Chi s'aspettava un cambio di passo è stato servito. All'incipit il profilo politico di Zingaretti appare ancora più cauto e sbiadito di quanto abbia figurato nella campagna delle primarie. Nella sostanza una 'restaurazione di velluto', che non farebbe dispiacere al Principe di Salina..La promessa di 'cambiare tutto' stemperata in una vaga sequela di retoriche; motivazionali, stilistiche e programmatiche. Unica cosa citata fra quelle da cambiare lo statuto, ma senza precisare alcunchè in merito.
di Fausto Anderlini
Quanto al programma, se lasciamo perdere il digital divide, la conoscenza, le infrastrutture e la green economy, il minimo sindacale palpabile essendo limitato all'opzione per la sanità pubblica.
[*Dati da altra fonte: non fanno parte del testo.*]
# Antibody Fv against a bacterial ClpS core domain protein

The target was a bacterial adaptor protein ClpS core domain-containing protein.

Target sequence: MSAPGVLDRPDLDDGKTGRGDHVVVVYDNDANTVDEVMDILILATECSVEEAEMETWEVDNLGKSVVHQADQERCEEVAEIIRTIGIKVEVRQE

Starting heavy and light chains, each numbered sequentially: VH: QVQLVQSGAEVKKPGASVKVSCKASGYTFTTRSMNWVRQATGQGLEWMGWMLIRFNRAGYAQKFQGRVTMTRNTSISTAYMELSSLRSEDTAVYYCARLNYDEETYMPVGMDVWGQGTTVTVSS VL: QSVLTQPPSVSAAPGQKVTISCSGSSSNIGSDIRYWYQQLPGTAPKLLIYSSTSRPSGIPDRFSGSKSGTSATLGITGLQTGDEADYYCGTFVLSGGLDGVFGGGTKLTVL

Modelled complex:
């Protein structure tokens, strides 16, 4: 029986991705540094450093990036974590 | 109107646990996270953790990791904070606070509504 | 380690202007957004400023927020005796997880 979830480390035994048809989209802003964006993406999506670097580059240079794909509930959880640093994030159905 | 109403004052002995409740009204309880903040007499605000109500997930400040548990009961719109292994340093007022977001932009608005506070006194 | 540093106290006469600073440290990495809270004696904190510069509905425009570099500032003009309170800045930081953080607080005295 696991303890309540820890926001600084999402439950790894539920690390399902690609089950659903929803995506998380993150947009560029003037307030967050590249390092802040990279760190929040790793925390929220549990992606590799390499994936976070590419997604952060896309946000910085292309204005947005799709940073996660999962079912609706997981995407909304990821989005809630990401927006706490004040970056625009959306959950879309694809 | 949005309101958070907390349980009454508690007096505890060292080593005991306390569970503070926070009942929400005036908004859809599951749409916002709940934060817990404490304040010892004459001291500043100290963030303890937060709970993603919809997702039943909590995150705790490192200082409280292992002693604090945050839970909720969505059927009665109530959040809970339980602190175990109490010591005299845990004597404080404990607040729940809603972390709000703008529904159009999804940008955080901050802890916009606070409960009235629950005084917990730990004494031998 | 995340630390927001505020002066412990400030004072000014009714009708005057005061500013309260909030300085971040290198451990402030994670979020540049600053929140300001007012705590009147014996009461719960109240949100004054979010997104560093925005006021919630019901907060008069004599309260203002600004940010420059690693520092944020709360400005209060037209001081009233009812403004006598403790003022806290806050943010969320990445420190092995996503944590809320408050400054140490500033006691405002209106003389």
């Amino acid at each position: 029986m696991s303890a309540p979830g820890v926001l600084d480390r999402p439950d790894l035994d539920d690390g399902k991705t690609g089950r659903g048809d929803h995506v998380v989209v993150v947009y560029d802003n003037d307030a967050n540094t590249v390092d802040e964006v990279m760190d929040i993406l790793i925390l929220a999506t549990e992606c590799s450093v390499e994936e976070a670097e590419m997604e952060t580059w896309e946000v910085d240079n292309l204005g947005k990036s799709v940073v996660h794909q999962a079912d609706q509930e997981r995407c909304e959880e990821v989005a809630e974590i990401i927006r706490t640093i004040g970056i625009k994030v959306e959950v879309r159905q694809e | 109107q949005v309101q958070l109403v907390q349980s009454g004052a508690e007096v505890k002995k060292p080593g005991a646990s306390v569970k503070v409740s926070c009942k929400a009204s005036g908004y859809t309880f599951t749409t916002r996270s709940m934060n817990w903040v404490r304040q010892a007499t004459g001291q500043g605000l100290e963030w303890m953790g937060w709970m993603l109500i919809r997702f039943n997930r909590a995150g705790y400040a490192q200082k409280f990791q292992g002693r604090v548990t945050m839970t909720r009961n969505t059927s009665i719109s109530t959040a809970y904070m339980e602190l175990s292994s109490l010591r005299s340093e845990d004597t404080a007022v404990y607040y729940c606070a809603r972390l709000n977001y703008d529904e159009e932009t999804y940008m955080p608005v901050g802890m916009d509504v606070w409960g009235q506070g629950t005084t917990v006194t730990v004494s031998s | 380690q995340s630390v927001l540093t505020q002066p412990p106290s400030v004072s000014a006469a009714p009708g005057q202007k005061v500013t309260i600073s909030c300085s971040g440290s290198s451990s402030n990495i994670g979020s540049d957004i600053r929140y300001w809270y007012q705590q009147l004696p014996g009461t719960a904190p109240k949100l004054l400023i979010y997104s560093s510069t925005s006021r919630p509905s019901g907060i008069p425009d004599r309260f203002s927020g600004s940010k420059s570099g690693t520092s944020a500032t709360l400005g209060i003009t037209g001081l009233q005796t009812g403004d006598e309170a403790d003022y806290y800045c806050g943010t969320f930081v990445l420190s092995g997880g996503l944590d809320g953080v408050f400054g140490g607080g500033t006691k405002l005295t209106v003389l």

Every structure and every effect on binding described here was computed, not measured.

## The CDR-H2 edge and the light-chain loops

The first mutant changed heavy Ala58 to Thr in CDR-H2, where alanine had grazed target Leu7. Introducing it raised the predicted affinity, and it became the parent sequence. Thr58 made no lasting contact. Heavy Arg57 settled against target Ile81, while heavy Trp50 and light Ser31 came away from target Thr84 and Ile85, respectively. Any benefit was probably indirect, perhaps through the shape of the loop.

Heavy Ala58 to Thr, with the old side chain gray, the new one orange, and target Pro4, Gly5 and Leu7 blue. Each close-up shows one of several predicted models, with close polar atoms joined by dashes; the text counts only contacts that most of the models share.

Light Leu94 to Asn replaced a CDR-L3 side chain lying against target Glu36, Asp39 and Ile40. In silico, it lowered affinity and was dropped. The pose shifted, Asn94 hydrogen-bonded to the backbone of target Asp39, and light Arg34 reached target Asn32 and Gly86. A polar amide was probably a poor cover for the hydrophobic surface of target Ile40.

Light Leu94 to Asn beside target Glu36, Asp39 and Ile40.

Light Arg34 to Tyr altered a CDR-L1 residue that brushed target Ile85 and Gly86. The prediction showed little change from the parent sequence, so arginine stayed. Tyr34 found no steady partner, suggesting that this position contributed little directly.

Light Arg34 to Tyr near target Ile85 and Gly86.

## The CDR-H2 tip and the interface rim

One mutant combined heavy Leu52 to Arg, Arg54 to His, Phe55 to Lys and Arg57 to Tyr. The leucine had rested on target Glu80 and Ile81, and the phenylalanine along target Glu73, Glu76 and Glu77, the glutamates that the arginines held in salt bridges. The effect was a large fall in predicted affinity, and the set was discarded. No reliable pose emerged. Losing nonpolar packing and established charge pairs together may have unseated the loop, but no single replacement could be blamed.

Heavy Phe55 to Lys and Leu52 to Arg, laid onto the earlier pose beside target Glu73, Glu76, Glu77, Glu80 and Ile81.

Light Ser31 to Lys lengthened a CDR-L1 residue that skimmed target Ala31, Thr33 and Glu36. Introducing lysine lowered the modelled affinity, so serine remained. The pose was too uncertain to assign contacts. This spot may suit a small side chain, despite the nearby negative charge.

Con un telos valoriale più sfumato che mai; un partito moderato e compatibilista a vocazione centrista e governante attento alla povertà sociale e disposto al dialogo. Cioè un partito senza missione sociale.
E tuttavia, va detto, un 'partito'. Tutta l'innovazione rispetto alla stagione renziana riguardando infatti il ripristino della 'forma' partito nei suoi connotati elementari: pluralismo e concorsualità, riconoscimento dei corpi intermedi, continuità di cultura politica (comunque non meglio precisata), apertura (gramsciano-morotea) ai 'flussi vitali' nel segno dell'orgoglio e della modestia.
Un partito derenzizzato, insomma. Tornato sobrio senza neanche aver bisogno di ricordare come e perchè si era ubriacato. Ed è qui che s'è visto all'opera il marchio felpato del zingarettismo (e del gentilonismo). Laddove s'era impiantata la retorica (e la pratica) fulminante della 'rottura' e dello 'sbrago', riprende corso l'elogio della 'continuità senza fratture', persino col renzismo messo da parte.
Un Pd derenzizzato in modo dolce senza che nessuno dei punti qualificanti e controversi di quella sciagurata stagione di governo sia stato messo in discussione, neppure l'azzardo della riforma costituzionale. Dove Zingaretti si è peritato di richiamare, a scanso di equivoci non bastassero le dichiarazioni a suo tempo sciorinate da Veltroni, che è l'elettorato ad aver sbagliato. Nella sostanza una felice continuità con tutto quel che è preceduto. Niente da rinnegare, salvo gli eccessi stilistici.
Zingaretti è così apparso nella sua natura intrinseca: quella di un 'curatore' omeopatico della psiche del Pd, piuttosto che di un risanatore catartico delle malformazioni corporee. Per adesso con un discreto successo. Faceva impressione vedere tutta quella gente passata iattante in tutte le ignominie della stagione renziana levarsi in piedi plaudente. Come riverginata a nuova vita, pronta a riproporsi secondo lo stil novo zingarettiano. L'ennesima casacca. E giustamente Martina ha colto lapidariamente il passaggio di fase; "Siamo un partito non una baracca".
Un lavacro con sapone neutro. Il giaguaro è stato smacchiato. I gattopardini.smarriti si sono rimessi in branco.